Data extracts:

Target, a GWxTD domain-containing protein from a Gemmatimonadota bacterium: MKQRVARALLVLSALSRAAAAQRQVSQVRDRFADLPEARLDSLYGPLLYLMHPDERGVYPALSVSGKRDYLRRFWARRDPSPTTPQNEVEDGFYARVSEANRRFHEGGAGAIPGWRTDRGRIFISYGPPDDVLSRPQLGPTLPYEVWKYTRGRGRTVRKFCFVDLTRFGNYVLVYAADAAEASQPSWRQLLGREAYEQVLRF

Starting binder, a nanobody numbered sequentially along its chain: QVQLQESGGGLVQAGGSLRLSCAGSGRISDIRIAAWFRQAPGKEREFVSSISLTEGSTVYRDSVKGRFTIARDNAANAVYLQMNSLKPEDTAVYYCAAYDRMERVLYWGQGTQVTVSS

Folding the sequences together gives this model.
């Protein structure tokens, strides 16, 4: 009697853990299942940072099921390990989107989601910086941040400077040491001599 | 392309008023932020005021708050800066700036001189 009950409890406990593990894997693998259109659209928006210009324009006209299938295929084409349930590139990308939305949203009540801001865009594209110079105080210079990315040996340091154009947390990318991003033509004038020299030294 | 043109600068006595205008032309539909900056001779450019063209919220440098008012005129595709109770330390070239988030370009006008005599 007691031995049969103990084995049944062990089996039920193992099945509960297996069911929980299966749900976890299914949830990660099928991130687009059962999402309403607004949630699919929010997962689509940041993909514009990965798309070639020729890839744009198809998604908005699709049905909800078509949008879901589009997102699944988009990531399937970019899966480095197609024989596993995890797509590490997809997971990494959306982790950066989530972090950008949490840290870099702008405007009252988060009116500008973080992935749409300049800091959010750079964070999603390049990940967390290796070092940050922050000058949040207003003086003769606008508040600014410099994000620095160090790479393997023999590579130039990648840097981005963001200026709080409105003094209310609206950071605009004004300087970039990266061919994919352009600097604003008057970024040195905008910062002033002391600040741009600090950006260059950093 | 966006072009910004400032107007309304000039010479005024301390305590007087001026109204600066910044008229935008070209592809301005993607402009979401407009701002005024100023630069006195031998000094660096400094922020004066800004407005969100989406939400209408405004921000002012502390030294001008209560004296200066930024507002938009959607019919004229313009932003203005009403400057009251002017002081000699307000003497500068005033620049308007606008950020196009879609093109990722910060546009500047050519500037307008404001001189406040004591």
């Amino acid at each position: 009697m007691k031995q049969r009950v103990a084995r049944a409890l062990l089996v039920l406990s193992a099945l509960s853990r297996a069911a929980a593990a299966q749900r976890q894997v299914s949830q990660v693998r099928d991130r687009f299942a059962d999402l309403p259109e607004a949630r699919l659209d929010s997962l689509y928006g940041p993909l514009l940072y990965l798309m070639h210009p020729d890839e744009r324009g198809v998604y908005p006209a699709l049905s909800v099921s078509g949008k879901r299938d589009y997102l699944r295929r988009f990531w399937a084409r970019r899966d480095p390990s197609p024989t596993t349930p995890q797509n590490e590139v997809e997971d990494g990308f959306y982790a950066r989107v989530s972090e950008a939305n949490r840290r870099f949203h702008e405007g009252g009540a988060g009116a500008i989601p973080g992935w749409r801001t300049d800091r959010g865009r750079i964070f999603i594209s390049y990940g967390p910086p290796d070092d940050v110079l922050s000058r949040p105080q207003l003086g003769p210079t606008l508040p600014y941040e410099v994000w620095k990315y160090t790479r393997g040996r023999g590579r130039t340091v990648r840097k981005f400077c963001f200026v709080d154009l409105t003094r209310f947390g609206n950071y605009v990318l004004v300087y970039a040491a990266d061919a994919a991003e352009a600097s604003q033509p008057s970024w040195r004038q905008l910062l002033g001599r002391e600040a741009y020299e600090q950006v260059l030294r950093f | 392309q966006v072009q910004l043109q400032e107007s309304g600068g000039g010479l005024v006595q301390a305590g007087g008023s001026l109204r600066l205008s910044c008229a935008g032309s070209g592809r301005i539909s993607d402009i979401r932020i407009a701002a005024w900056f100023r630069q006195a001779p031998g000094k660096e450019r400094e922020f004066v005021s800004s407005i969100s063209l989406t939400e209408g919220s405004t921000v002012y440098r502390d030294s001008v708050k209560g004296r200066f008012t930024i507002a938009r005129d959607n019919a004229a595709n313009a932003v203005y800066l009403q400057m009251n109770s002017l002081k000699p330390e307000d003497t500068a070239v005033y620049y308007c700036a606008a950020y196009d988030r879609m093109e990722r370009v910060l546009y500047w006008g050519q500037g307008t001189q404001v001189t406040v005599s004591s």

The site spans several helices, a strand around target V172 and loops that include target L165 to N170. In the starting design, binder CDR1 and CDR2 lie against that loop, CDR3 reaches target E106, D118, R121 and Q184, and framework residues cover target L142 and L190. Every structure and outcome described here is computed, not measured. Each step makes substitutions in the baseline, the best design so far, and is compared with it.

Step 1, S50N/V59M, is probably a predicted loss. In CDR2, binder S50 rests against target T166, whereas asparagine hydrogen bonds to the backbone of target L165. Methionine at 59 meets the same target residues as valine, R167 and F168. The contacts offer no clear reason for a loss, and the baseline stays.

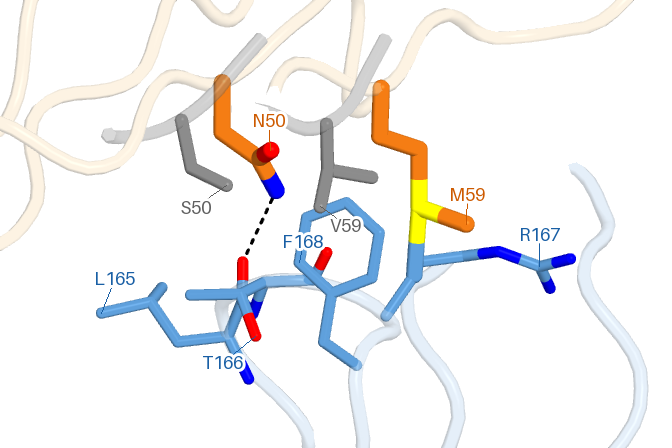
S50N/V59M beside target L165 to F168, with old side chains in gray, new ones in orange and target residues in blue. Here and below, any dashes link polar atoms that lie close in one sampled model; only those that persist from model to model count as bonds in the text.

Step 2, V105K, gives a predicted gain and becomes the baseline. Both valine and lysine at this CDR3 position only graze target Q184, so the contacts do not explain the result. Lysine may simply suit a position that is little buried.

Exercise requirements:
Copying starts at the line containing "The site spans" and ends at the last line of the material above; repeat only those lines exactly and omit the pictures.

Written answer:
The site spans several helices, a strand around target V172 and loops that include target L165 to N170. In the starting design, binder CDR1 and CDR2 lie against that loop, CDR3 reaches target E106, D118, R121 and Q184, and framework residues cover target L142 and L190. Every structure and outcome described here is computed, not measured. Each step makes substitutions in the baseline, the best design so far, and is compared with it.

Step 1, S50N/V59M, is probably a predicted loss. In CDR2, binder S50 rests against target T166, whereas asparagine hydrogen bonds to the backbone of target L165. Methionine at 59 meets the same target residues as valine, R167 and F168. The contacts offer no clear reason for a loss, and the baseline stays.

S50N/V59M beside target L165 to F168, with old side chains in gray, new ones in orange and target residues in blue. Here and below, any dashes link polar atoms that lie close in one sampled model; only those that persist from model to model count as bonds in the text.

Step 2, V105K, gives a predicted gain and becomes the baseline. Both valine and lysine at this CDR3 position only graze target Q184, so the contacts do not explain the result. Lysine may simply suit a position that is little buried.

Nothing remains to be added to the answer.